Under the influence of the new election law, the feeling of being stuck between a rock and a hard place could make them open to exploring the idea of a third alliance, which Karamollaoğlu has raised. It also remains to be seen, however, whether those three parties could actually make an attempt to cross the 7% threshold or are just trying to earn the opposition’s respect.

The Ukraine crisis and the Hungarian election have unnerved the opposition’s mentors. The media reports them as warning everyone that “inflation does not strengthen the opposition,” “the election victory is not guaranteed,” “there is not much time left until the election,” “those that split hairs will be disappointed,” “it is time to focus on a common platform rather than fight over potential candidates,” “the discussion over candidates is a trap,” “the opposition should identify its core principles” and “the opposition is taking too long to pick a joint presidential candidate.”

Certainly, the main contradiction, which the six opposition parties and the Peoples’ Democratic Party (HDP) circles face, is that the arguments of each potential joint candidate – Kılıçdaroğlu, Istanbul Mayor Ekrem Imamoğlu and the capital Ankara’s Mayor Mansur Yavaş, all of whom happen to be CHP members – are refuted by the supporters of others. If one were to include IP Chairperson Meral Akşener in that list, the opposition ends up with more chaos than it can handle. On those occasions, the disagreements, which had been swept under the rug, fearing that they could “play into the government’s hand,” resurface. That chaos, in turn, spread panic among the opposition’s brain trust, whose warnings are promptly transformed into lines of criticism by the ruling party.

‘Opposition vs. opposition’

This situation, which could be described as “opposition versus opposition,” hurts the opposition. Hence a new argument: “Do not deepen hopelessness whilst criticizing the opposition. Do not feed the perception that the government won’t be leaving.” Yet this act of self-criticism by the brain trust cannot end the chaos within the opposition bloc, since the question at hand is structural and dynamic. The fight over potential candidates won’t end until the opposition settles on a presidential candidate. Once the candidate is picked, in turn, certain people will be unhappy with that decision.

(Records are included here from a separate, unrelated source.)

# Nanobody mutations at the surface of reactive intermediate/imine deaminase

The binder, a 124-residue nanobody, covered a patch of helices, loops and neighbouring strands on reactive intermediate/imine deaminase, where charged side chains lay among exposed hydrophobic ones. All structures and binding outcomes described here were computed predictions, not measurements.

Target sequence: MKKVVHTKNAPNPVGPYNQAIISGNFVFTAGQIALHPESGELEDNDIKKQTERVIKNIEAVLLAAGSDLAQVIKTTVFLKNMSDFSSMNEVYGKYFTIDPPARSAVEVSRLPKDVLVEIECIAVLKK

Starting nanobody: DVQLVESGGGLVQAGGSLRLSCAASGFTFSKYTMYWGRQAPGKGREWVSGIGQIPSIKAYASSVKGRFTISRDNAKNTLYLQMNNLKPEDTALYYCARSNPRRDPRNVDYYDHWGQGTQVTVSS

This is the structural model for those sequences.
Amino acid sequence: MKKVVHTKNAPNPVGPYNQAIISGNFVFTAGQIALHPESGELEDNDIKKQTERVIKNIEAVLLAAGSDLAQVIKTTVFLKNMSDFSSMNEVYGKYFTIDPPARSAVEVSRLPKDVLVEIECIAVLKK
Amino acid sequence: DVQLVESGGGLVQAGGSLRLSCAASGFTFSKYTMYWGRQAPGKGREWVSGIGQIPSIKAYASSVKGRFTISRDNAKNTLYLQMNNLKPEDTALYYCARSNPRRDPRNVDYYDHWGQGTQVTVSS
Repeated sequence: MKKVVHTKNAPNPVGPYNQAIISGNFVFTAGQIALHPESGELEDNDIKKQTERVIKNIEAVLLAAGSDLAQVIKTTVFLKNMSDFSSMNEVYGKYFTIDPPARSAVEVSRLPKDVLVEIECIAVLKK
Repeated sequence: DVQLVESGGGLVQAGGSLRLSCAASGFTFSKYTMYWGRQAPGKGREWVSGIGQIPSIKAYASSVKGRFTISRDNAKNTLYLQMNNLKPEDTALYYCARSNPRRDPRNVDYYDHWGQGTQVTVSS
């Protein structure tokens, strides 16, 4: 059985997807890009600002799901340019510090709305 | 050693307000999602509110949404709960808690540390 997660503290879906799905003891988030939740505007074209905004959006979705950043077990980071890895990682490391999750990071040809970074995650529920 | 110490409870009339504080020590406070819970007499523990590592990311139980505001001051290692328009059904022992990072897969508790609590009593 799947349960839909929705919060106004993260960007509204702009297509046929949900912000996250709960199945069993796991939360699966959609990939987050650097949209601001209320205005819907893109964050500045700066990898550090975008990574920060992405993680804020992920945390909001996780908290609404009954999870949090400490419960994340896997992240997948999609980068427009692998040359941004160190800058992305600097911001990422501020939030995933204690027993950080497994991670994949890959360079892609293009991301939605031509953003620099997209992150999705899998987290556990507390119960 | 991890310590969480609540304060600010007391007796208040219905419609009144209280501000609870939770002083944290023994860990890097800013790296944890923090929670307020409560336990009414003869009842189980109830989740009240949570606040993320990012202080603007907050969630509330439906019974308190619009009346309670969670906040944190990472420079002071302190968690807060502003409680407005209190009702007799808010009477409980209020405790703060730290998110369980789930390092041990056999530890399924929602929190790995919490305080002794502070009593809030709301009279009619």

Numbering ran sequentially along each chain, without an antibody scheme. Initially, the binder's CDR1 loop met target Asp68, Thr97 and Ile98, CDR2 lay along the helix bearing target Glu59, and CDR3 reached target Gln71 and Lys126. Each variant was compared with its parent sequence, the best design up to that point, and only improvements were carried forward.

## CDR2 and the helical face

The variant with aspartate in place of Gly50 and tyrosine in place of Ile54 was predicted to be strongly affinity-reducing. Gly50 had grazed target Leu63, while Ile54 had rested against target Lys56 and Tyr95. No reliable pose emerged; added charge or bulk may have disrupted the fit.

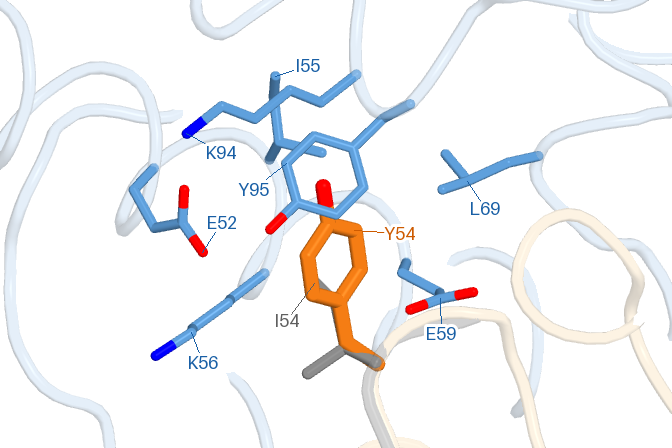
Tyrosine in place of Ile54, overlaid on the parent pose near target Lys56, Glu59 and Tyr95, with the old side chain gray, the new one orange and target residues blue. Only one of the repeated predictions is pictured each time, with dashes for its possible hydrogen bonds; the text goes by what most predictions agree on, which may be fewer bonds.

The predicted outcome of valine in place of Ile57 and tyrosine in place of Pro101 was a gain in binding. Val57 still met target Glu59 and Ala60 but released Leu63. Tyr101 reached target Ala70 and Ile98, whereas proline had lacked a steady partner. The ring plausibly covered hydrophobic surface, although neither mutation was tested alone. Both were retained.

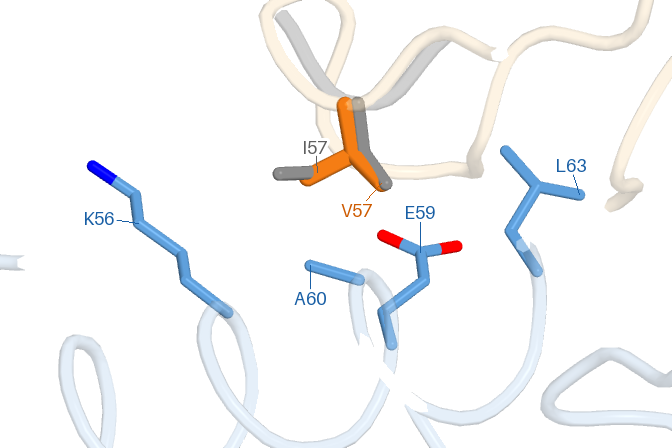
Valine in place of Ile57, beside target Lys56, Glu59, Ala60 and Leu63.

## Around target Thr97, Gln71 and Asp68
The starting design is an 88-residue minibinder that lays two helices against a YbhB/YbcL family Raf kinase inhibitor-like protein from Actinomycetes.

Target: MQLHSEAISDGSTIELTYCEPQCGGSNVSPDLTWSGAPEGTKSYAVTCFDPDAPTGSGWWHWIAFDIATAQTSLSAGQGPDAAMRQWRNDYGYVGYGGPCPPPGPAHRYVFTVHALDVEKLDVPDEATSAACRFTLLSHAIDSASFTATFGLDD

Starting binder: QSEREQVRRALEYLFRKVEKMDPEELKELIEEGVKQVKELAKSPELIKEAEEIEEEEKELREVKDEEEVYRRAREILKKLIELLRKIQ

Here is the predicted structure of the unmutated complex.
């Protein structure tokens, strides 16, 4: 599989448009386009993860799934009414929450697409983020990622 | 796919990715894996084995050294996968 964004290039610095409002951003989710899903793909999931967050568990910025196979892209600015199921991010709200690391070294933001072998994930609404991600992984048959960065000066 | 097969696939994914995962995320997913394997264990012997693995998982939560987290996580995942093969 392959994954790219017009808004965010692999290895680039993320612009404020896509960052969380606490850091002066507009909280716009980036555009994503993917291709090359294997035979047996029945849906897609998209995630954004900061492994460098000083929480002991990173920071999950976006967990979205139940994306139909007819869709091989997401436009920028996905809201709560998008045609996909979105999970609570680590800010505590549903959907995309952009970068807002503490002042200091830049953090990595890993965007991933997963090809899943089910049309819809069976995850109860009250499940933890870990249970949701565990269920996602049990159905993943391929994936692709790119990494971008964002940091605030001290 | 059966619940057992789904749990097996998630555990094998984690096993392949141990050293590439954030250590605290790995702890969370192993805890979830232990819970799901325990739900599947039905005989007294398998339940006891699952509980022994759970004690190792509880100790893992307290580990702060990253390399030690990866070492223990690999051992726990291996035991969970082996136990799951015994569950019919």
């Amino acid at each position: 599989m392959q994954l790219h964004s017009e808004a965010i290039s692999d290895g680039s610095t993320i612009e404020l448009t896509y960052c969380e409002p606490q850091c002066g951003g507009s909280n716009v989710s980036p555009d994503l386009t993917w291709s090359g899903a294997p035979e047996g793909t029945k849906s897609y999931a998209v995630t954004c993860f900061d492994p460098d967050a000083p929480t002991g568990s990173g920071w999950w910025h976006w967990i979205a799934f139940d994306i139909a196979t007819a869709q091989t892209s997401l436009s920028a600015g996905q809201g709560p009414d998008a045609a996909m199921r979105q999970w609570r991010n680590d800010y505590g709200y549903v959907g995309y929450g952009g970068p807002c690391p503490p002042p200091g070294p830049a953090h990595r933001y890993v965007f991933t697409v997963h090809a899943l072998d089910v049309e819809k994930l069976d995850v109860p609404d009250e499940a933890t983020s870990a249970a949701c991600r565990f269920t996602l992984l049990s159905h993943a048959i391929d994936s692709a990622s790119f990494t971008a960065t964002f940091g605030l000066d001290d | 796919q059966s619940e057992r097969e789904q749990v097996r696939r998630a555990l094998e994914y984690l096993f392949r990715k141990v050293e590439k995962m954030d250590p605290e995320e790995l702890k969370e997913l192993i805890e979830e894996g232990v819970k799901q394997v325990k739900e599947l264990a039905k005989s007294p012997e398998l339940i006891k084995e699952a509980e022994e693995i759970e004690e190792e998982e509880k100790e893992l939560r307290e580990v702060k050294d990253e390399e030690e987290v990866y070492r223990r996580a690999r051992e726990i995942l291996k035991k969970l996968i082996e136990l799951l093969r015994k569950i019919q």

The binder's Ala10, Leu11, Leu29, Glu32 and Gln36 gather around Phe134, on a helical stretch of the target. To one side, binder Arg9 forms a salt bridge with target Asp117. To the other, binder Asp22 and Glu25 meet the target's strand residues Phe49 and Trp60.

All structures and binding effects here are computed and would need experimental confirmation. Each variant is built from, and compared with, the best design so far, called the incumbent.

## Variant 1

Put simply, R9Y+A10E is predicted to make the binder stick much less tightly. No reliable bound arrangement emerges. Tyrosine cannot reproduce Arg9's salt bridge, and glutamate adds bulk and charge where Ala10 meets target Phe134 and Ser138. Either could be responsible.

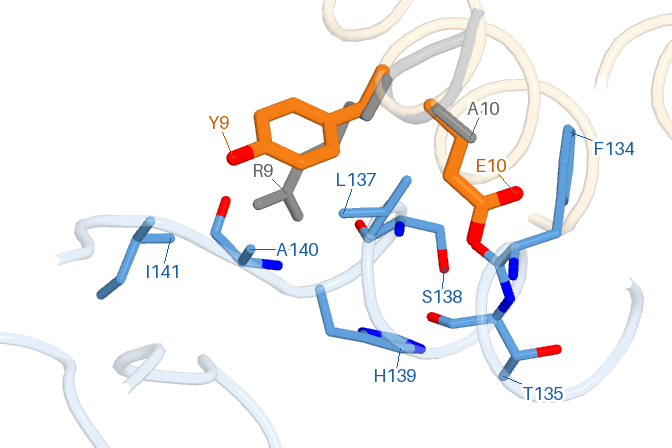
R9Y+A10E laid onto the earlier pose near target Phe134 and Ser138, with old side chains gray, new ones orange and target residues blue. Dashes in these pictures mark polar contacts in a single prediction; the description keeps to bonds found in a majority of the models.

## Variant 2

Neither the “democracy front” nor the contrast between “authoritarianism and democratic credentials” – ideas that the opposition’s mentors brought up to help it recover – will have as much impact on the electorate as they hope. At a time when the international system suffers from greater uncertainty, the opposition parties need to agree on a set of post-2023 policy choices and communicate those choices to voters through an effective champion.